1. Run a screensaver as your desktop background: This one is still my all-time-favorite hint for showing off the power of OS X. It lets you run a screensaver as your desktop “image,” complete with full motion. When I first wrote about this, this trick took 50% of the CPU power of a G4/733MHz machine. Now it takes around 1% to 3% of my 2.66GHz MacBook Pro’s CPU. Very fun!
2. Quicker custom icons: A simple timesaver to ease creation of custom icons. On a related note, I also really like the Easily view an application’s icons hint, which explains how to quickly see all the icons—including the glorious 512×512 versions—for any application.
3. The color picker: The color picker—that small dialog that appears when you want to pick a color for fonts, boxes, and so on—is amazingly powerful, but surprisingly few people know all of its tricks. Secrets of the color picker revealed many of those tricks. Later, I explained how to use images in the color picker.
4. Safely modify Apple’s widgets: I love to muck about with stuff in the system, and Dashboard widgets are a favorite target. Because they’re mainly HTML, CSS, and Javascript, it’s possible to change how they look and work with some minor tweaks. The linked hint explains how to do that safely, and includes links to a sampling of modifications.

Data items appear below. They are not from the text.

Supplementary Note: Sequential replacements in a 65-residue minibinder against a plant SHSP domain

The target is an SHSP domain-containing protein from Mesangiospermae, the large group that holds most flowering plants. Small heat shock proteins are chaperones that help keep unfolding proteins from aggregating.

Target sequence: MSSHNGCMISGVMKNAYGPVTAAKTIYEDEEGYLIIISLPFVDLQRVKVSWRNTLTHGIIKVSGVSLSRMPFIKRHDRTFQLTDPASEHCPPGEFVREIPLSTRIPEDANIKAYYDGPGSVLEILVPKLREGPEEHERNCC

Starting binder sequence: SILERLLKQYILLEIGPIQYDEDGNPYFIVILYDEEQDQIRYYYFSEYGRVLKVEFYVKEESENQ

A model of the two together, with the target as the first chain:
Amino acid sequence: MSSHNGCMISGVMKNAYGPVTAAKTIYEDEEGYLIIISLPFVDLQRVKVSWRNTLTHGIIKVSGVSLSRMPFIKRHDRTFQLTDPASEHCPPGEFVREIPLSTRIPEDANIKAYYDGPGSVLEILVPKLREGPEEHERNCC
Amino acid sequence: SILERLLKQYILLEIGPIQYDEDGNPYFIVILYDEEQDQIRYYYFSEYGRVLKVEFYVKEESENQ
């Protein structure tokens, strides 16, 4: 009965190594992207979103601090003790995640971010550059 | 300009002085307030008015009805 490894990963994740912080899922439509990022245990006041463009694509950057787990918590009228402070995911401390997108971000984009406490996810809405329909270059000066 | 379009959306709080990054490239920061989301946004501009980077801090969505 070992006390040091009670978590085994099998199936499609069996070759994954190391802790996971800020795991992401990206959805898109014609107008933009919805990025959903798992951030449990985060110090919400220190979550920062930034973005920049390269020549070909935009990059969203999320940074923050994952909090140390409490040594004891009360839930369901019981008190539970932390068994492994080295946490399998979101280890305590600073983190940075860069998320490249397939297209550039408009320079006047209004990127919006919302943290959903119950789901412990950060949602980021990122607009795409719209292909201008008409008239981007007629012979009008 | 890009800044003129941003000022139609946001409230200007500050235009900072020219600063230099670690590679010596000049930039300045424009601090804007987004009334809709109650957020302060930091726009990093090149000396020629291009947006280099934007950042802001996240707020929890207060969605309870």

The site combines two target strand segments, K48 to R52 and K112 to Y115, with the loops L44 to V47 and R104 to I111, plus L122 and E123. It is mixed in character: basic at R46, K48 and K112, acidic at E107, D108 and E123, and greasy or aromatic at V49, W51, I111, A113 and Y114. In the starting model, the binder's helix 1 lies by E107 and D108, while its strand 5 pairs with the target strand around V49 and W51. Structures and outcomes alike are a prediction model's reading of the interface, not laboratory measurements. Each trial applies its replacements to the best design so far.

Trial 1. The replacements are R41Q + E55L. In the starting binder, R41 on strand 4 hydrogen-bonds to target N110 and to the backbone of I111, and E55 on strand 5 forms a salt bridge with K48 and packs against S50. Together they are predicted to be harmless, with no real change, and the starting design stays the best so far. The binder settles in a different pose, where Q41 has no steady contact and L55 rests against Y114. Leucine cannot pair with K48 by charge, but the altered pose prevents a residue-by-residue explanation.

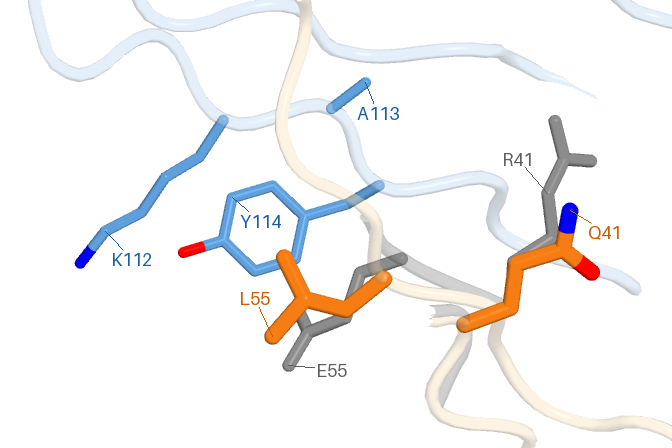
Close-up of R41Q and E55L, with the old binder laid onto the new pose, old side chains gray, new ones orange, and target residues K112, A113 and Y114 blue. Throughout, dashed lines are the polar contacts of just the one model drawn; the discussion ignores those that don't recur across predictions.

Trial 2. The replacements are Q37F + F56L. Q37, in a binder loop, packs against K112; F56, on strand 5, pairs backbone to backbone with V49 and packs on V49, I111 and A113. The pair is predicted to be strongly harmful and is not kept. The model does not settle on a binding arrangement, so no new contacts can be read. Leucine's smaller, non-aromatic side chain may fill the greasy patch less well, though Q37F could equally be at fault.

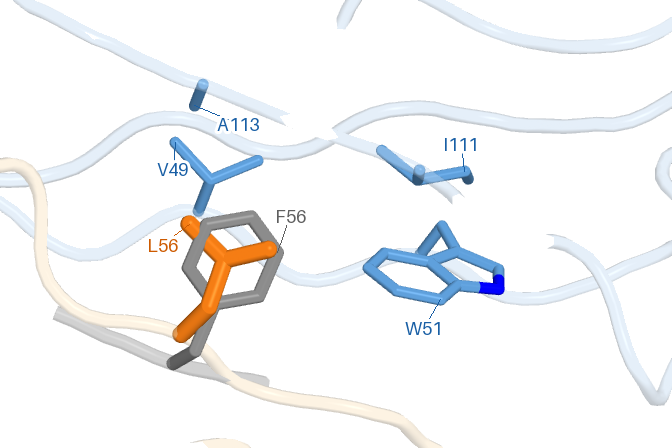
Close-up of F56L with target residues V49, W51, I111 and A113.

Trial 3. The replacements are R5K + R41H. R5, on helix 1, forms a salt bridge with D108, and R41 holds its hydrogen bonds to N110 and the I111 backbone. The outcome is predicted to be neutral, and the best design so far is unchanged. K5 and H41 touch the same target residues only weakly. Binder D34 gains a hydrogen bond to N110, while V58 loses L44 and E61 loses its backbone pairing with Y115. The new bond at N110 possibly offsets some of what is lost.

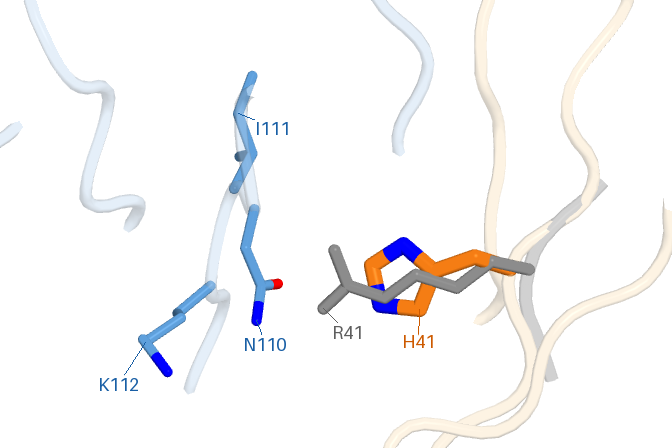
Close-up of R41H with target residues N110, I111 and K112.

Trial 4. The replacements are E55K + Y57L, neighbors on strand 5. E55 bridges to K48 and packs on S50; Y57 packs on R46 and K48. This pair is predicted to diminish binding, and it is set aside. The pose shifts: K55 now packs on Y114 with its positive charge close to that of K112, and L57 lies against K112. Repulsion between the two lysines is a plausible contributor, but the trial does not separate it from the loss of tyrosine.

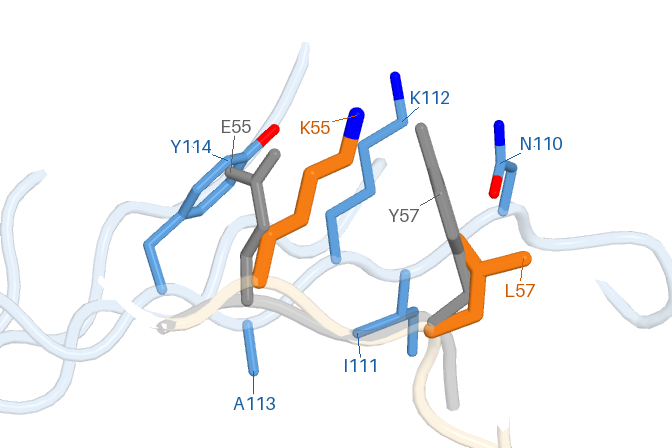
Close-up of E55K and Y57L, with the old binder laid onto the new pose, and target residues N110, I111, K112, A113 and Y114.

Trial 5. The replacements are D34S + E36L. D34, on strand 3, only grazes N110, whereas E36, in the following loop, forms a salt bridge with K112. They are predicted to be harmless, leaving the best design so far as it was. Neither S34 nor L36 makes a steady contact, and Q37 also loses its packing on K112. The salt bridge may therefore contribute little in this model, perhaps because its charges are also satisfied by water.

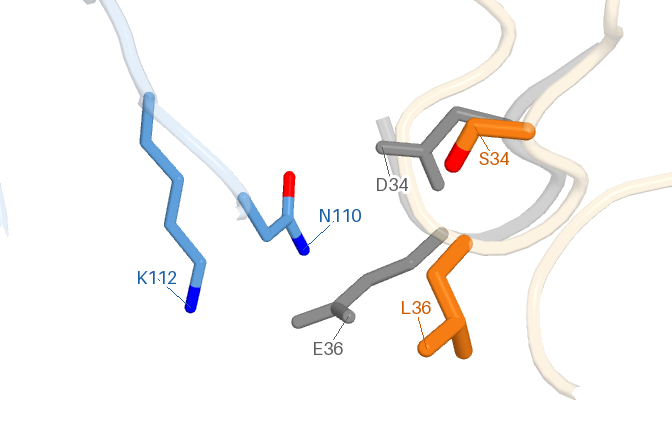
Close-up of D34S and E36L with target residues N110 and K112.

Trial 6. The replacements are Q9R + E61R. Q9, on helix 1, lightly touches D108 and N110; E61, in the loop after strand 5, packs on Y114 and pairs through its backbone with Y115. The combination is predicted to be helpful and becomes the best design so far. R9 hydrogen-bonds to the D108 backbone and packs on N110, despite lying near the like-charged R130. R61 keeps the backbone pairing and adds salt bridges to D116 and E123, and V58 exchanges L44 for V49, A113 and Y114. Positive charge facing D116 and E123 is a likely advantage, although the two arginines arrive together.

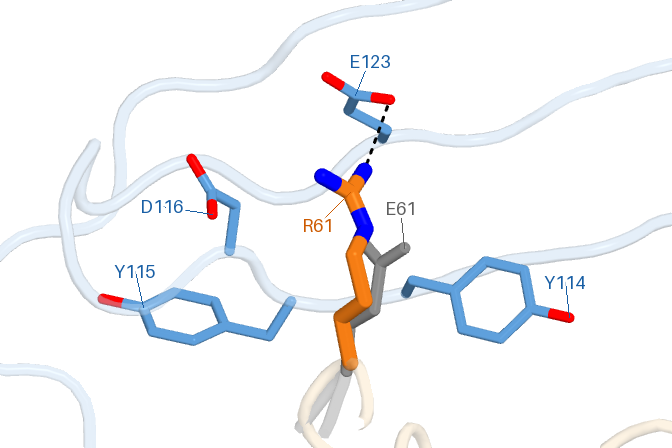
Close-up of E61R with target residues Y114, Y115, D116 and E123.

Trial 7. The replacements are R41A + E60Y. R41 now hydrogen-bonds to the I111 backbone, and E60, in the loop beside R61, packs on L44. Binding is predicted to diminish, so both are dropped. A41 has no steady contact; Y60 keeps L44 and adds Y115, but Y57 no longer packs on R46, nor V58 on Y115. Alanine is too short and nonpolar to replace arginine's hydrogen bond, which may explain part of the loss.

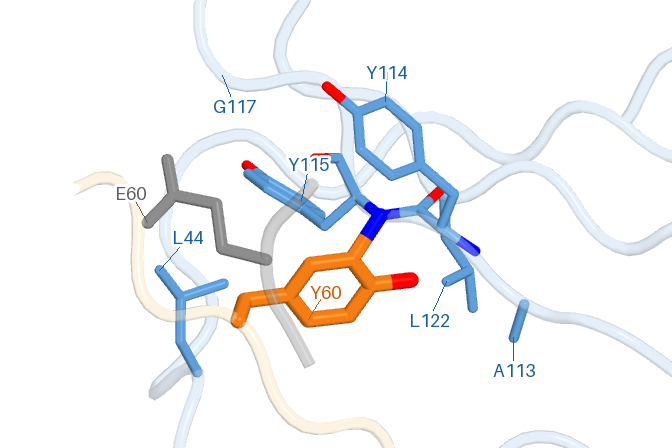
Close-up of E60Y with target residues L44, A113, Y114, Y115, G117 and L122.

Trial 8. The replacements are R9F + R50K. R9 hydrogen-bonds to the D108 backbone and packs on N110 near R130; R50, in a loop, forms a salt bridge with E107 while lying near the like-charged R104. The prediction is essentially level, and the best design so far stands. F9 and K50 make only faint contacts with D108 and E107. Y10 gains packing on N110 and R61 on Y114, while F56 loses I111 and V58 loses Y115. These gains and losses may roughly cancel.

5. Display info in the login window: You may know you can cycle the information you see in the login window, but did you know you can permanently change what appears there? I have mine set to show the date and time, which seems much more useful than the machine name.
6. Change the login window background: While I love Apple’s desktop pictures, I’d really rather see one of my own when I’m on the login screen. This hint explains the safest way to change it in OS X 10.5 and newer.
7. Limit the bash shell’s prompt length: If you spend much time in Terminal, and navigate into deeply-buried folders, the path that shows as part of the prompt can get really long. This hint explains how to limit its length. Note the instructions are a bit out of date—you’ll be editing .profile, not .bash_profile, but the rest should work as described.
8. Terminally fun Friday: A couple fun examples of completely non-productive things you can do in Terminal. If you want even more Terminal fun, how about a text-based adventure game?
9. Force Mail to go ‘old school’: Old school as in nothing but monospaced text. This hint forces Mail to ignore all formatting commands in e-mails and display them in plain text…the way all us old fogies prefer to read our e-mail.
10. Hints about sound levels: There are two volume-level hints that I really like. The first is an odd, but definitely not-a-bug, behavior of the Mute key on your keyboard: you can use it to set a super-quiet volume level—something above Mute but below the first bar of the onscreen slider showing volume levels. Speaking of the onscreen slider, you can change that in fine-grained increments, instead of one full block at a time.